La passion : quel temps je consacre chaque jour à transmettre ma passion (pour mon entreprise, nos produits, mon équipe…) à mes collaborateurs ?

Il est capital de savoir communiquer ce qu’on aime, « à manager sans passion, managés sans motivation ».

Capacité à communiquer, à faire partager mon idéal de façon positive, à transférer l’énergie.

J’ai du charisme quand j’incarne, je personnalise, je diffuse les valeurs de l’entreprise, ses ambitions, le projet commun.

 

La relation positive, qui permet une mise en énergie de l’équipe.

Il convient alors d’évoquer d’abord  « ce qui va bien » et de ne pas commencer par énumérer les dysfonctionnements et axes d’amélioration (relation négative !)

Démarche en 3 temps : parler d’abord de ce qui va bien puis de ce qui peut s’améliorer et enfin de ce qu’il convient de supprimer.

3 erreurs courantes constatées comme « transmettre l’angoisse » (fais attention !) l’emploi des « ne…pas » alors que le cerveau ne prend pas en compte la formulation négative (il « comprend » donc l’inverse !), l’absence de consignes qui aboutit à une absence de progrès.

3 étapes à respecter : renforcer la confiance (« c’est bien ! »), dire ce que l’on veut (« tiens bien ton verre ! »), proposer le comment (« droit »).

Il est également capital de respecter le collaborateur pour ce qu’il est, fait et veut devenir.

Je lui dis bonjour, je lui parle volontiers, je sais l’écouter, je lui dis quand son travail ne me convient pas.

La reconnaissance des compétences est fondamentale (nécessité de valorisation) ainsi que celle de son travail et de ses qualités. (cf cercle vertueux slide 22).

Le manager a pour rôle de partir du cercle vertueux pour le transformer en spirale gagnante.

 

La sécurisation, qui crée un espace de confiance

Fiches de poste, « règles du jeu » claires au niveau notamment du comportement (ex : respect des délais).

Distinguer faute et erreur : la faute résulte d’un non-respect des règles du jeu (mais le premier non-respect des règles du jeu est traité comme une erreur) mais également d’un non-respect du plan et d’une répétition d’erreurs (absence de résultats, mauvais résultat, mauvais geste).

Le manager se doit d’être factuel et le contrôle, qui s’avère nécessaire, construit la confiance.

 

La gestion

Actuellement, l’accès à l’information est direct, visuel, publié…alors qu’auparavant, nous avions uniquement recours à des documents de type « tableau de bord », tableau de suivi des résultats, affichages divers…

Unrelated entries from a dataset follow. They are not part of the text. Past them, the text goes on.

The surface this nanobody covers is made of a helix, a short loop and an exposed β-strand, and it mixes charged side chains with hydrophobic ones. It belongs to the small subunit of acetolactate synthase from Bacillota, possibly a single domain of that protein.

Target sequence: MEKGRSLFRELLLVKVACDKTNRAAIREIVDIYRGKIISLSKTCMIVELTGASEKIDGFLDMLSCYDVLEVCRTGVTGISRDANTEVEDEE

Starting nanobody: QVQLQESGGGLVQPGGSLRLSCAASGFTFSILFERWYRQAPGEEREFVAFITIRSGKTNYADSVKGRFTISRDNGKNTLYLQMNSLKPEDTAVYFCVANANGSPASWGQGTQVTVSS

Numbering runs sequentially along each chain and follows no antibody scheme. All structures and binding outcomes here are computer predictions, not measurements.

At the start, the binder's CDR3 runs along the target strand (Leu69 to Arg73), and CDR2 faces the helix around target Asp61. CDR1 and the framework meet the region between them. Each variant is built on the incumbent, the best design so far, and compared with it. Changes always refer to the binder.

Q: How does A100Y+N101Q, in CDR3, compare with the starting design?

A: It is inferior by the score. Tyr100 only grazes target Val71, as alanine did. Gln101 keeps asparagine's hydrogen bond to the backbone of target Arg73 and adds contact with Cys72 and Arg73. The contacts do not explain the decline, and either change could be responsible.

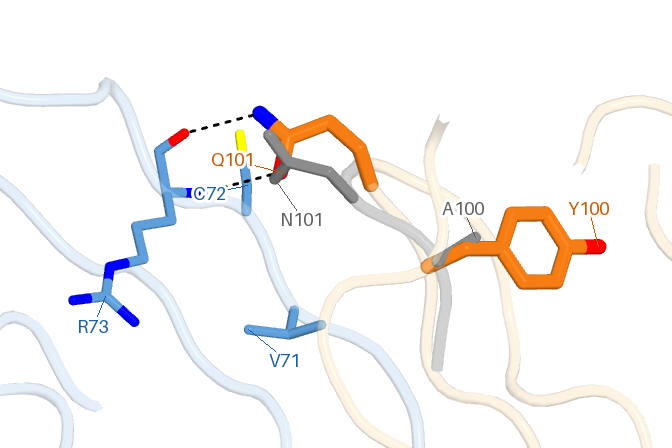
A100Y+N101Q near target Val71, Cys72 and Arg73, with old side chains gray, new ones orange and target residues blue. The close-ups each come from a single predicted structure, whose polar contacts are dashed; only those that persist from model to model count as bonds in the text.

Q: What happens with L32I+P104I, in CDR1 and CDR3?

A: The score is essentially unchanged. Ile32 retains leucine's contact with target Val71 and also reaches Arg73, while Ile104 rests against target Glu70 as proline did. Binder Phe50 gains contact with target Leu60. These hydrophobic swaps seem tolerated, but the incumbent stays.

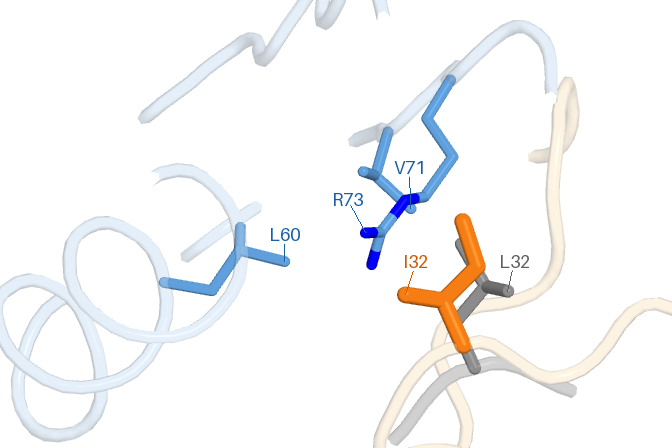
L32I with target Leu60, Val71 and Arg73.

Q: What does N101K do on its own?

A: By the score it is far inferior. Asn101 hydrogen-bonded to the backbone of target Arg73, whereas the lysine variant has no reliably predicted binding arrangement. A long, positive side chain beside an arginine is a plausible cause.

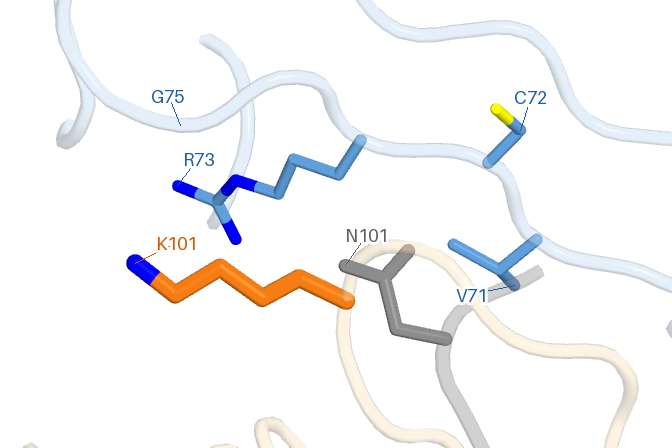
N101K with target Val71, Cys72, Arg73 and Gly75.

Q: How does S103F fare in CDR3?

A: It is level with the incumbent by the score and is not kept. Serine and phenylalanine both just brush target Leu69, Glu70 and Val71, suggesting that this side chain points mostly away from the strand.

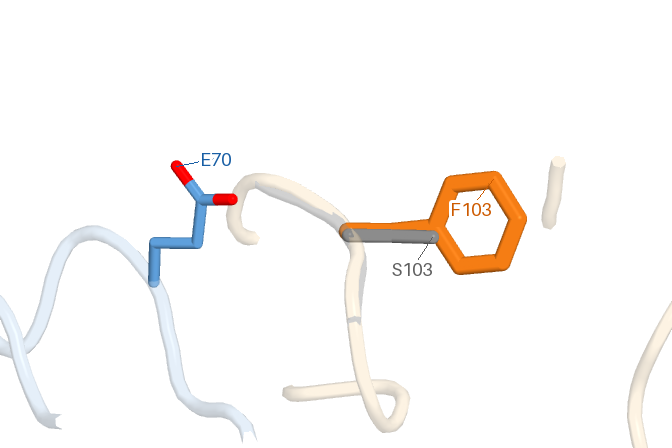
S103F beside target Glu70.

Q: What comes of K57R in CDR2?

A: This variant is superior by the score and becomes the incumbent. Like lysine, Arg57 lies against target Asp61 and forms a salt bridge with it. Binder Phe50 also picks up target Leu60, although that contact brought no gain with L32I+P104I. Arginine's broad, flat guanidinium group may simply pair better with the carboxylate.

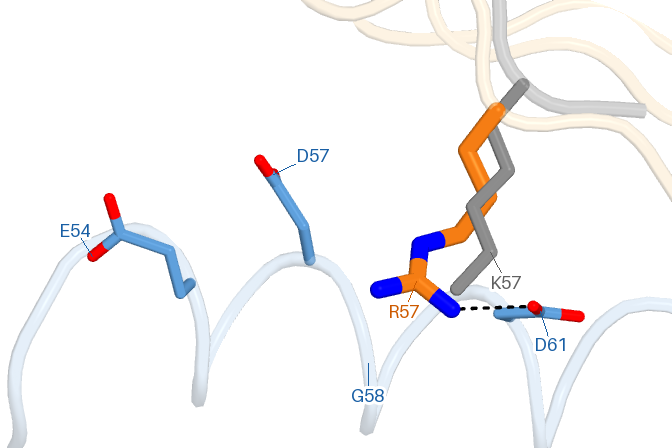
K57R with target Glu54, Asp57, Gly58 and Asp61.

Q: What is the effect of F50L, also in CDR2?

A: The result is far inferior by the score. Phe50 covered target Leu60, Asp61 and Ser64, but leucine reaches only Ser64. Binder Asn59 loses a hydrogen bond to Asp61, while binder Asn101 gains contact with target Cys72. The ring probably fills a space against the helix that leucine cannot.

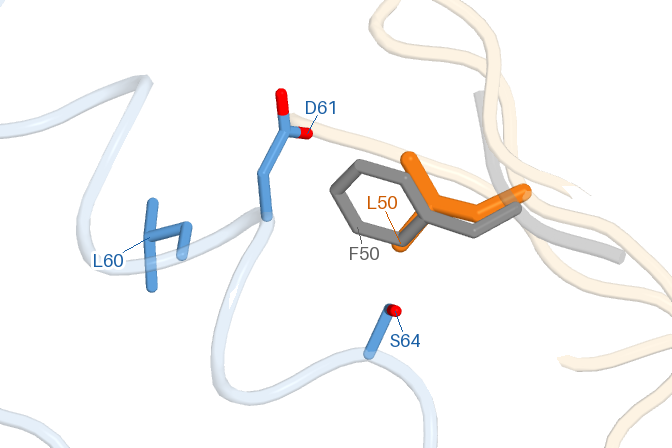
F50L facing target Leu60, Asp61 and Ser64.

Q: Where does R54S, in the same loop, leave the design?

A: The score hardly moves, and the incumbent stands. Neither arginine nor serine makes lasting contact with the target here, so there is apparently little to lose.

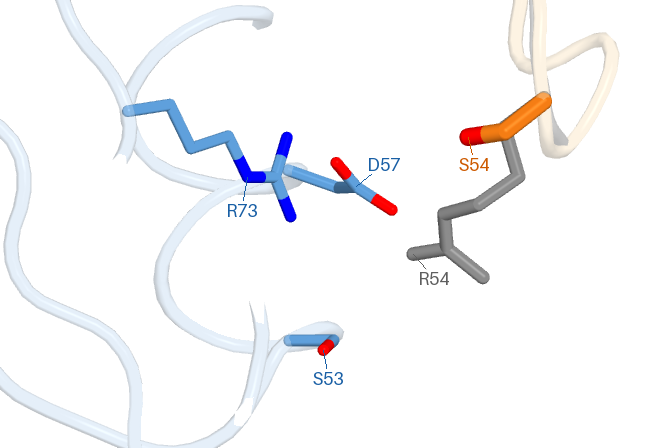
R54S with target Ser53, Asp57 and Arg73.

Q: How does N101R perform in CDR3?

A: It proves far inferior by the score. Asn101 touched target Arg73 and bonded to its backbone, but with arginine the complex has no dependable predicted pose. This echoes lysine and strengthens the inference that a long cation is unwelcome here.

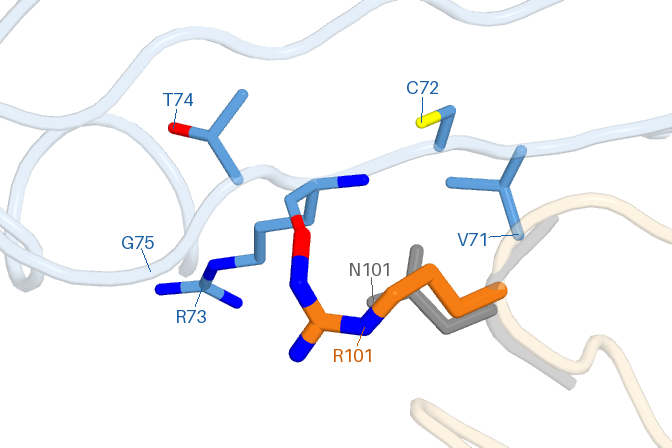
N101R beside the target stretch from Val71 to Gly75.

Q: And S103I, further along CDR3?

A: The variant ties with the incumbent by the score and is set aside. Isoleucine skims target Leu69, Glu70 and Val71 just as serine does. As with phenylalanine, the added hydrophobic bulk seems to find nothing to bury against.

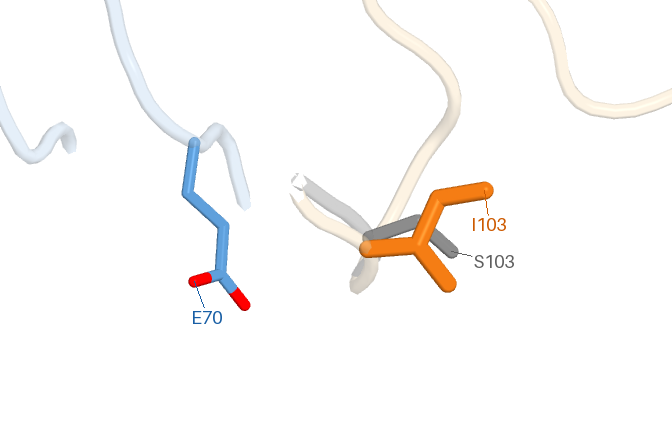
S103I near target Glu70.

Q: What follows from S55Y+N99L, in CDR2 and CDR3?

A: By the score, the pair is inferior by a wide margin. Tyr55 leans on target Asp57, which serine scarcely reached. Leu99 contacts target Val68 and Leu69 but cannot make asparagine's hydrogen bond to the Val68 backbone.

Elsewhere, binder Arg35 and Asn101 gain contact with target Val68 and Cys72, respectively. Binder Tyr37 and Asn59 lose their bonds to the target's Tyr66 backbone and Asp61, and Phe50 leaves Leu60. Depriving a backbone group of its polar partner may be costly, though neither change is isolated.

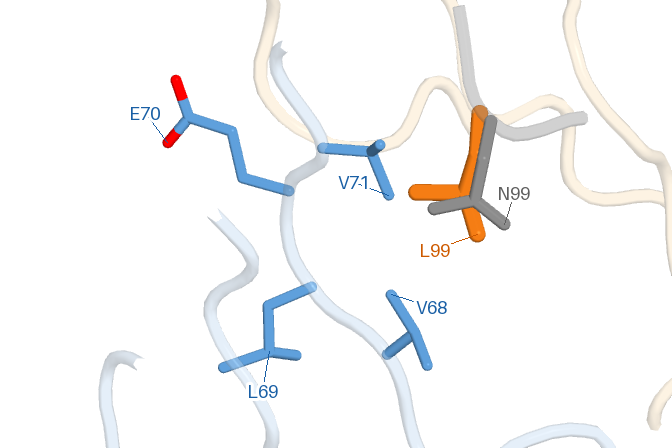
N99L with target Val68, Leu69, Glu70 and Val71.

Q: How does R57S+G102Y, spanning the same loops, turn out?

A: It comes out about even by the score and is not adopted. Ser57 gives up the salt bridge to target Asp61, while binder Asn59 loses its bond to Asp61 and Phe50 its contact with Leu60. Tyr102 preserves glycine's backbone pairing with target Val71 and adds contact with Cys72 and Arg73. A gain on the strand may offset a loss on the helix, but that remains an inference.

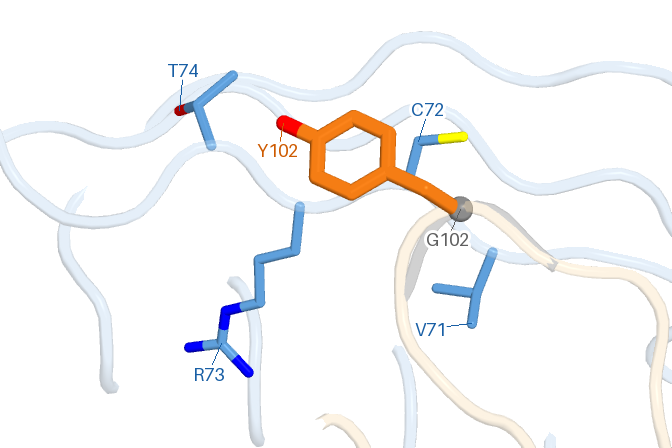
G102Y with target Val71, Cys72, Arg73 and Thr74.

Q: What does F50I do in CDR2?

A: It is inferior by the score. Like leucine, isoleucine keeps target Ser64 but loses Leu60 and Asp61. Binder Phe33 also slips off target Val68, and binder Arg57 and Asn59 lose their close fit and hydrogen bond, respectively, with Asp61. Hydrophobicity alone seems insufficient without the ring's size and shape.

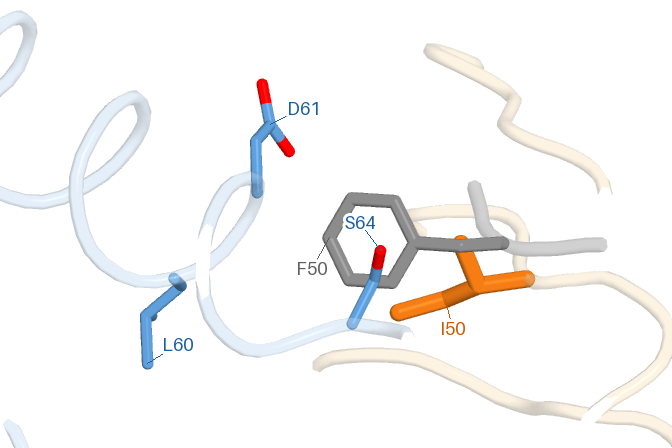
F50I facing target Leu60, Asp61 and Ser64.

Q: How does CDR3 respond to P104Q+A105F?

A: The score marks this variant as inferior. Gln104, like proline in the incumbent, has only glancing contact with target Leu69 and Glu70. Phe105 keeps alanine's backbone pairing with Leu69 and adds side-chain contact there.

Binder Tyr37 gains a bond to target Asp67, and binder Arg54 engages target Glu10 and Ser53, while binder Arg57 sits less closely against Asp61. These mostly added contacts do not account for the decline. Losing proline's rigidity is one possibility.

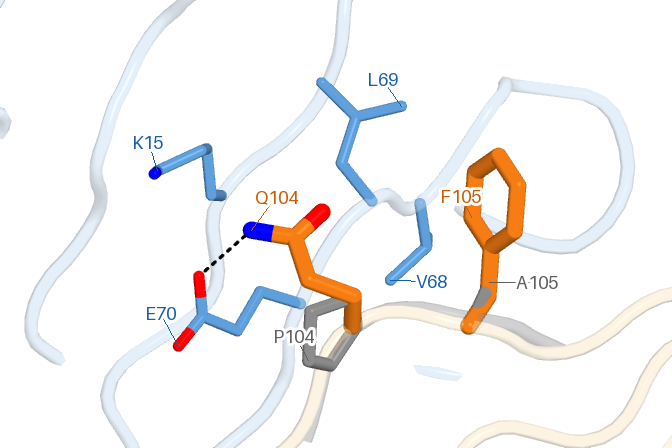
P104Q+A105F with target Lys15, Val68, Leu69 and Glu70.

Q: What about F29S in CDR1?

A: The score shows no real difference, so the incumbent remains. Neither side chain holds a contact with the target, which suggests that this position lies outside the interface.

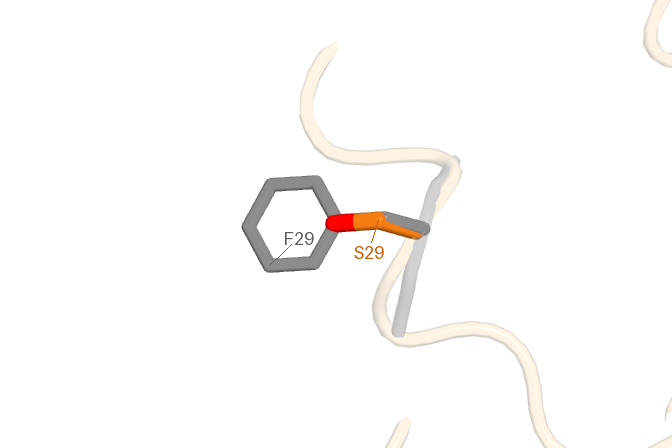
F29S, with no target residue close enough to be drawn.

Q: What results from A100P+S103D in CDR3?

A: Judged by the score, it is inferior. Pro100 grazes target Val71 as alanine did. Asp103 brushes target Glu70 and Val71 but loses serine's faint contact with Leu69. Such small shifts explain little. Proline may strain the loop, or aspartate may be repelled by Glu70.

Il convient de faire des points réguliers, mensuels et hebdomadaires, avec ses collaborateurs, et il est préférable de s’intéresser au « comment ».

Par exemple, « comment as-tu agi concrètement pour réussir cette mission ? »

 

La formation

Le manager prend prétexte de chaque situation pour transmettre son savoir-faire.

Il utilise chaque difficulté comme un laboratoire pour progresser

 

La moralisation

Dans une entreprise, on partage une morale, des valeurs, un code de fautes, un code de sanctions.

2 types de rappel : le rappel « cool » (RC) et l’entretien d’inquiétude (EI)

Par exemple, « J’ai constaté que plusieurs éléments ne vont pas dans le fonctionnement de (…), dois-je m’inquiéter ? »

 

L’importance du projet ambitieux

En augmentant son niveau d’exigence, on influe directement sur l’énergie mobilisée, nécessité de trouver le « bon équilibre ».

Nouvelle définition du manager : le plaisir (le comment, la passion, l’énergie..) et l’excellence (le combien, l’exigence, la sanction, la morale…).

Mais on peut toujours augmenter son niveau d’exigence avec les risques que cela comporte (incidences sur les dimensions liées au plaisir).

Si on veut augmenter son niveau d’exigence, on doit donner de l’énergie dans la même proportion, c’est au manager d’assurer cet équilibre.